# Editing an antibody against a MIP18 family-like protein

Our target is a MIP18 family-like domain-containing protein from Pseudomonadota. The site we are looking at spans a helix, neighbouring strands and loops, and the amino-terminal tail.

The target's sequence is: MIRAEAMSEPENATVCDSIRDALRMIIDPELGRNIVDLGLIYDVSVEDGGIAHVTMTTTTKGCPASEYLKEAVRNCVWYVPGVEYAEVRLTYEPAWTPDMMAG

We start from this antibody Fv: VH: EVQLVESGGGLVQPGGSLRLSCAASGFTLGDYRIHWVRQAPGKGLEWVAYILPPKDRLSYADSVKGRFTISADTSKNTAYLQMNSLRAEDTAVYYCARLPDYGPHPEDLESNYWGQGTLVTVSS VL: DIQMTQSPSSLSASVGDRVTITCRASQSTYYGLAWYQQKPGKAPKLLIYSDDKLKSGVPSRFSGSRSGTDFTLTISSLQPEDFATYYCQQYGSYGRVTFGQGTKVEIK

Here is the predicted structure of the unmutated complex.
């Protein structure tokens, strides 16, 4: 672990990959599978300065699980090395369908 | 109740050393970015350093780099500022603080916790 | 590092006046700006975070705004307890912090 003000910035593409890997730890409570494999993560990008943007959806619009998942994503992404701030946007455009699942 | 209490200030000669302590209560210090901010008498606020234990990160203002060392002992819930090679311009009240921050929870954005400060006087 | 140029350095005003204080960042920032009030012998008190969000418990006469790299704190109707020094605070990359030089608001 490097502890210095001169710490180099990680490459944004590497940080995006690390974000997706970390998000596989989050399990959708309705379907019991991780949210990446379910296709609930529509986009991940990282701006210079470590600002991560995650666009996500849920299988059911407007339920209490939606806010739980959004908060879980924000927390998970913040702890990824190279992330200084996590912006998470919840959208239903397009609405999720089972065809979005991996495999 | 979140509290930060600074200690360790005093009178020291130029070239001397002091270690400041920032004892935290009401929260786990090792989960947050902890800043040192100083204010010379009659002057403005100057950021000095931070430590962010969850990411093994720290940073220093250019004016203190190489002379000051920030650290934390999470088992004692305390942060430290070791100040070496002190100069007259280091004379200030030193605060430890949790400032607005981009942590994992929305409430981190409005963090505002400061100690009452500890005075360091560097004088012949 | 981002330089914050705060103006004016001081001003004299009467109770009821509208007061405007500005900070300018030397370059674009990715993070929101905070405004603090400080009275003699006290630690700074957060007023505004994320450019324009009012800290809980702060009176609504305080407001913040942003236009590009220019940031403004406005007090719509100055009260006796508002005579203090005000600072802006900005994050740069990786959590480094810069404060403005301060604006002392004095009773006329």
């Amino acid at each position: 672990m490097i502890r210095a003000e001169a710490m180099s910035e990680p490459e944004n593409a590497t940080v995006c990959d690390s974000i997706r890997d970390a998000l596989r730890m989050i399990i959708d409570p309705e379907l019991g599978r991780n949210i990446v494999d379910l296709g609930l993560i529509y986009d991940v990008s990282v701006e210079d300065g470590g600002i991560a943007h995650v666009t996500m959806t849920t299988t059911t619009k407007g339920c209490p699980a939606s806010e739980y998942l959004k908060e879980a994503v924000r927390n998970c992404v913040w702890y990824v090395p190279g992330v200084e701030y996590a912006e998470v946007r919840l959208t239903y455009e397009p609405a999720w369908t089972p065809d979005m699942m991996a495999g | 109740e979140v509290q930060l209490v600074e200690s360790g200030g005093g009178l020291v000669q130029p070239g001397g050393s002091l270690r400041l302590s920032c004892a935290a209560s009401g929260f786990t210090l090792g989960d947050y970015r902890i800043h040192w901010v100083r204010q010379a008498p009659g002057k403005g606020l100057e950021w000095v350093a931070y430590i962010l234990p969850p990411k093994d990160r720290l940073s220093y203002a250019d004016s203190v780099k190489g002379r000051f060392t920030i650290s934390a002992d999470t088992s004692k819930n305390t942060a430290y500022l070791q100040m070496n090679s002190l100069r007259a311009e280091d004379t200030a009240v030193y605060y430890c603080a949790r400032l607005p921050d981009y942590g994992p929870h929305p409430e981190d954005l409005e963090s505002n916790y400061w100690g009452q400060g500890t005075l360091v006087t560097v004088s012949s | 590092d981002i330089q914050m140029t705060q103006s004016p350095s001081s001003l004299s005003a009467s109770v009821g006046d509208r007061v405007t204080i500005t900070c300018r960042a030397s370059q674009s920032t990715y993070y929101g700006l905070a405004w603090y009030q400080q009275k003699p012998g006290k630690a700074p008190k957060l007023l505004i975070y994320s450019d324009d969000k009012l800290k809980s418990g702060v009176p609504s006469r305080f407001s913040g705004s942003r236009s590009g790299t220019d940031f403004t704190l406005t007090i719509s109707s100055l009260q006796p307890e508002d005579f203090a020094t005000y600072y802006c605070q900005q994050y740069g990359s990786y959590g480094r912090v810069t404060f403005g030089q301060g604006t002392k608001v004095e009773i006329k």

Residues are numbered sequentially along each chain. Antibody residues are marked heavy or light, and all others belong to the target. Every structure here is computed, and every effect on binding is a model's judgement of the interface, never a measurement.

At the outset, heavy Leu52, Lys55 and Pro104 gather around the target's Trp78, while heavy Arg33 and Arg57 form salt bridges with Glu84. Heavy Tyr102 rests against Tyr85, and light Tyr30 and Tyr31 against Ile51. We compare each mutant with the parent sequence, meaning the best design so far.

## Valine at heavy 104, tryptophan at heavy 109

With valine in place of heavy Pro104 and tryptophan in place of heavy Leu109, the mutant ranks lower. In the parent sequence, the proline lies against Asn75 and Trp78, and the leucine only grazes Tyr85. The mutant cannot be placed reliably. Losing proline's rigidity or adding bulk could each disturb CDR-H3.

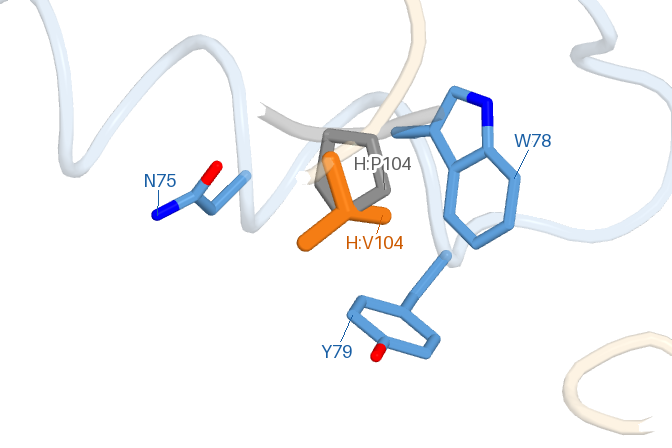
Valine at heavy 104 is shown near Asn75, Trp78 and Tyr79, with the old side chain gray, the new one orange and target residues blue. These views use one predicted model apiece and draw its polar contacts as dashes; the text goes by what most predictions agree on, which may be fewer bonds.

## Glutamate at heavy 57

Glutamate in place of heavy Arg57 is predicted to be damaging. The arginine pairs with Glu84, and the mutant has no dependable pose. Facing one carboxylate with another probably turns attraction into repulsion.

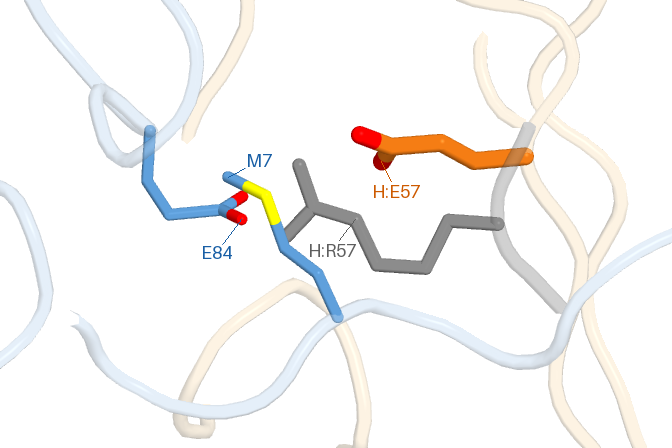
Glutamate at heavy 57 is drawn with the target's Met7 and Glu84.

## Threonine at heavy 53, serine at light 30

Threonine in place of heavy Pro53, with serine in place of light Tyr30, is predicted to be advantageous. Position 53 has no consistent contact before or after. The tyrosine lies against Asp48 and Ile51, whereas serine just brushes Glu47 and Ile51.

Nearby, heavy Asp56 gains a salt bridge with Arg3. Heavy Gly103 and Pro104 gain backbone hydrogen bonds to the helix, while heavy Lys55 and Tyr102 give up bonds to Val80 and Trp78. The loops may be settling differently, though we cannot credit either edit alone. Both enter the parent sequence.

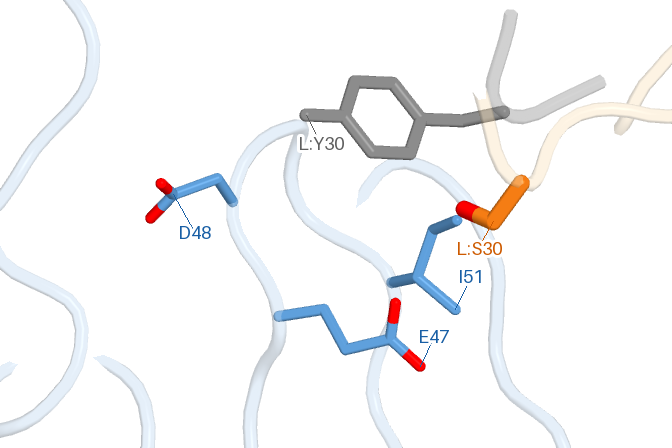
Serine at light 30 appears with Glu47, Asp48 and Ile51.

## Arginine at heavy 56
######
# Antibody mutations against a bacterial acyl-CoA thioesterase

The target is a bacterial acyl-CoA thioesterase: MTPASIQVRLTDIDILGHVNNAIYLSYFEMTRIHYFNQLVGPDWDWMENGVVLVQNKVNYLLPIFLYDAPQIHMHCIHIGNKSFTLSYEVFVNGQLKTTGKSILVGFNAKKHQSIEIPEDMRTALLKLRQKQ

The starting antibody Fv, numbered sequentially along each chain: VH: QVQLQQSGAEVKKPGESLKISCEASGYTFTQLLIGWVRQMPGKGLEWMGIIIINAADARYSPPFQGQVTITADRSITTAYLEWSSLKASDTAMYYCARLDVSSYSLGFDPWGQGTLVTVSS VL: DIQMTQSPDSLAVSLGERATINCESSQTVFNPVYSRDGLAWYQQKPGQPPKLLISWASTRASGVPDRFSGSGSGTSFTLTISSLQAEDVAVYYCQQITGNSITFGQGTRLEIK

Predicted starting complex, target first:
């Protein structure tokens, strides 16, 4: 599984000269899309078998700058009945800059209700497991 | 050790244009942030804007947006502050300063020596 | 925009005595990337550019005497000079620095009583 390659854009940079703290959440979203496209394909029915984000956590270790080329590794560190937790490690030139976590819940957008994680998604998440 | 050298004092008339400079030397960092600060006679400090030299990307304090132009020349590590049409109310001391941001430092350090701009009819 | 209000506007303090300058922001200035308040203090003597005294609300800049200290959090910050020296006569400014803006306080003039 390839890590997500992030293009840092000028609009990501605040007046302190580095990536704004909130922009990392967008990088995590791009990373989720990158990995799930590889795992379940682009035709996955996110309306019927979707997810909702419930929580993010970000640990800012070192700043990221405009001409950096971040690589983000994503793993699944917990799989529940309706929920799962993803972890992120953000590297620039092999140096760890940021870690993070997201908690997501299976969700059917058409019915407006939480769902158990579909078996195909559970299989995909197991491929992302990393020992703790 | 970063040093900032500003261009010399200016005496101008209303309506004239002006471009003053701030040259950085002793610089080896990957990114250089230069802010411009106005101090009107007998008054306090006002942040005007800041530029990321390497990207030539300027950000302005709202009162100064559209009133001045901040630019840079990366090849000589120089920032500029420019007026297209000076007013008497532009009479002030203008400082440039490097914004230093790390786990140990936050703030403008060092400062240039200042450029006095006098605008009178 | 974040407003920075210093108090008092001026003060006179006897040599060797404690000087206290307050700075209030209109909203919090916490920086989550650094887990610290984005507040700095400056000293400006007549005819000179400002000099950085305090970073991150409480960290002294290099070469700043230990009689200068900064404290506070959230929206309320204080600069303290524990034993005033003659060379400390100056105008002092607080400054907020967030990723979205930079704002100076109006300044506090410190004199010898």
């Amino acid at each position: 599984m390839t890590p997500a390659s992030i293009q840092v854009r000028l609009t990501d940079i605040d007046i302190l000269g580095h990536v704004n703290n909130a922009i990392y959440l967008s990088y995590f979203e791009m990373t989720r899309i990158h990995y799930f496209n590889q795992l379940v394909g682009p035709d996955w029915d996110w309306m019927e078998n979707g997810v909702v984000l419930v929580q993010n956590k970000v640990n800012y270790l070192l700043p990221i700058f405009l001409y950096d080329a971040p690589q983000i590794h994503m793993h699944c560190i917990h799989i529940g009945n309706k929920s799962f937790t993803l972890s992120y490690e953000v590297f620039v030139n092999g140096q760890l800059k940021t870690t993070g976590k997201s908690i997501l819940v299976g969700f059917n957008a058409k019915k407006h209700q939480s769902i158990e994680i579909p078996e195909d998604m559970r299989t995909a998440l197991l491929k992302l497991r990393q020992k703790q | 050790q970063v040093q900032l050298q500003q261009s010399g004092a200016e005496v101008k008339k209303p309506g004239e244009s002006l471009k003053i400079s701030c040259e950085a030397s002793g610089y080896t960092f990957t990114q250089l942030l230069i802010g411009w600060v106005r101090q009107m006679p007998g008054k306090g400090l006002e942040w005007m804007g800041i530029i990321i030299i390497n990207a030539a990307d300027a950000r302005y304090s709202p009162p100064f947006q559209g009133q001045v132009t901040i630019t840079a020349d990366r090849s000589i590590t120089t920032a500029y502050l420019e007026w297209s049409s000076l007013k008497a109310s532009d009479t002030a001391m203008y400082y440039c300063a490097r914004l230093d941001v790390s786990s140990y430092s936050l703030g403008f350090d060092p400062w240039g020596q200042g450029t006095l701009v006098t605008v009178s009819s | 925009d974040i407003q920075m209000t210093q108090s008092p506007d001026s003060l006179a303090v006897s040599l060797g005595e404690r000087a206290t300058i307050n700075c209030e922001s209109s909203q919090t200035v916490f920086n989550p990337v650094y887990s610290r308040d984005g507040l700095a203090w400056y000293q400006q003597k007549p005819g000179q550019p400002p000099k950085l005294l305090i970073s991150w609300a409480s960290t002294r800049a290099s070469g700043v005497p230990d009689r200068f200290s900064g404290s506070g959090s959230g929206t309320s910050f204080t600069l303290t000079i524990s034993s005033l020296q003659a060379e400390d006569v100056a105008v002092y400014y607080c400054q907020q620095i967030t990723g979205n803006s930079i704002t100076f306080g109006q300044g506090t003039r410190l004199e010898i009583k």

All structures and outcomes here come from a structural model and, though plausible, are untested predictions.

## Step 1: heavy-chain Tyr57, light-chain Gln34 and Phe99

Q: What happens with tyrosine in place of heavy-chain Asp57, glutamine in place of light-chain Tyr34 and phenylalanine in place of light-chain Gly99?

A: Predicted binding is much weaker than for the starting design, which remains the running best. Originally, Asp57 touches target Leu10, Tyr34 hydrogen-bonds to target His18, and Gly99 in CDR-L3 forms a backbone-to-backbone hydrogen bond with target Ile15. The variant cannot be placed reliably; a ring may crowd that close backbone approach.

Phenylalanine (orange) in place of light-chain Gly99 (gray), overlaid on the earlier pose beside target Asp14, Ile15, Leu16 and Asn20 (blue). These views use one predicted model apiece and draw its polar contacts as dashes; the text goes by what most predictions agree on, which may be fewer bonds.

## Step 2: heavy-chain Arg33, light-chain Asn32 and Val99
######
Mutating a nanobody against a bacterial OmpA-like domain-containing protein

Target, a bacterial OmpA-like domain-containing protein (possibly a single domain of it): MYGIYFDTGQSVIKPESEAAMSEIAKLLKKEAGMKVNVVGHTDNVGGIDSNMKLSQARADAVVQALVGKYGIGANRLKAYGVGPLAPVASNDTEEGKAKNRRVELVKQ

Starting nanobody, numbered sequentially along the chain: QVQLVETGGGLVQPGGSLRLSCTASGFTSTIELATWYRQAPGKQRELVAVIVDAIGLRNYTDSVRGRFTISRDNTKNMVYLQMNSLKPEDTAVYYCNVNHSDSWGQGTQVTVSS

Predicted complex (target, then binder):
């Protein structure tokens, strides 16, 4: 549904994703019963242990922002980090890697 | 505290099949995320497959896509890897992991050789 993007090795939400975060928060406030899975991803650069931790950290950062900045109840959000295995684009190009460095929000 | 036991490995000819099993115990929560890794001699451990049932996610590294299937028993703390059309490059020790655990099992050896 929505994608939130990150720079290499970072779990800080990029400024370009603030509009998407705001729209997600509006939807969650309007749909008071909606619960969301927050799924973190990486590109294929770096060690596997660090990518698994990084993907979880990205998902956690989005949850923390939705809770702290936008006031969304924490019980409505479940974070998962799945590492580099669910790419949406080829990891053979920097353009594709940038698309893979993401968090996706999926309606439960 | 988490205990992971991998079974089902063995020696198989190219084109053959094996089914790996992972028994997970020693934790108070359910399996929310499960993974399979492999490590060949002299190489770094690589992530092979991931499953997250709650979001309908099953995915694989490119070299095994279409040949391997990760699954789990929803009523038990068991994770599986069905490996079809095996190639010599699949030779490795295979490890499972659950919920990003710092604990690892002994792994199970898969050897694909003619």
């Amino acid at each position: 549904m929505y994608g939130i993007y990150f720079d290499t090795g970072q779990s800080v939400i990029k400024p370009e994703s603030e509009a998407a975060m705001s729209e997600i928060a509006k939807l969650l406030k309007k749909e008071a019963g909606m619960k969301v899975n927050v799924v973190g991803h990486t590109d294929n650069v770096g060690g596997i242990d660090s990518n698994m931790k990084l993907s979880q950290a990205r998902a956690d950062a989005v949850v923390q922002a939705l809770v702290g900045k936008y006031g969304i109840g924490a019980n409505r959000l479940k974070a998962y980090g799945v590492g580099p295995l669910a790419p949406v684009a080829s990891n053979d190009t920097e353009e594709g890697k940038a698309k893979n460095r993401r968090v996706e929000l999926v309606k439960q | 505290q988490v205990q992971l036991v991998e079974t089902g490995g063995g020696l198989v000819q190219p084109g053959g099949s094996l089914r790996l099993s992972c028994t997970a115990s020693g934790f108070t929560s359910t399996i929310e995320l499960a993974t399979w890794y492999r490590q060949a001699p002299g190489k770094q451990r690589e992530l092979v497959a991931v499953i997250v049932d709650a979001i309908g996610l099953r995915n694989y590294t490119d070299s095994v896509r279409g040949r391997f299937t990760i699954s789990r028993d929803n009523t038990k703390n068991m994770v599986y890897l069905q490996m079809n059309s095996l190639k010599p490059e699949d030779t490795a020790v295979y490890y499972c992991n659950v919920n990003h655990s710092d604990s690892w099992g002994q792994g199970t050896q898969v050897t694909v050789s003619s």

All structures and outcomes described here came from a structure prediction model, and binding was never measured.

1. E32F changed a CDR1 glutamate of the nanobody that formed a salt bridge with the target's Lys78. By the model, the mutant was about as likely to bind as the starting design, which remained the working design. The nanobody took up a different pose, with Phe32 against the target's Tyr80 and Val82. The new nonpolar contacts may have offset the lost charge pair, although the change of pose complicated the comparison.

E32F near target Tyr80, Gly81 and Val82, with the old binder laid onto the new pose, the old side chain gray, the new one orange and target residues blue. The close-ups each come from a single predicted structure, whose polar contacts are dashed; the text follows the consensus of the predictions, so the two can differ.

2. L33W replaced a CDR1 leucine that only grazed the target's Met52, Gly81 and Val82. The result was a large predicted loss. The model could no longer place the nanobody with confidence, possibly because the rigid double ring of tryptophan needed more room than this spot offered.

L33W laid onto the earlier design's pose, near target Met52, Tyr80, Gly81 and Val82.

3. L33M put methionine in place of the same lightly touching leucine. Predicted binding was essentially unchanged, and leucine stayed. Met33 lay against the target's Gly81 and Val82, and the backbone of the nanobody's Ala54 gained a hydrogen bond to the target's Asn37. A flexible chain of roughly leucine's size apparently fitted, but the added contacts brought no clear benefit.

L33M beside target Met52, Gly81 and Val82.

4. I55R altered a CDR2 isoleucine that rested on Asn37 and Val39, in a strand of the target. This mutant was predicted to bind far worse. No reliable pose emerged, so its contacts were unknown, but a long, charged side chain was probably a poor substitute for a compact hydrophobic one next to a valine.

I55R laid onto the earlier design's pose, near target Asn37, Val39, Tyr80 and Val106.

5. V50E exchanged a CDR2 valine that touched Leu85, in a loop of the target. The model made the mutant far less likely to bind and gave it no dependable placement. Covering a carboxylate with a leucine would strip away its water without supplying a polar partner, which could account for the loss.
######
Where a line of the data holds the word "These", copy that line.

● Exercise response:
Valine at heavy 104 is shown near Asn75, Trp78 and Tyr79, with the old side chain gray, the new one orange and target residues blue. These views use one predicted model apiece and draw its polar contacts as dashes; the text goes by what most predictions agree on, which may be fewer bonds.
Phenylalanine (orange) in place of light-chain Gly99 (gray), overlaid on the earlier pose beside target Asp14, Ile15, Leu16 and Asn20 (blue). These views use one predicted model apiece and draw its polar contacts as dashes; the text goes by what most predictions agree on, which may be fewer bonds.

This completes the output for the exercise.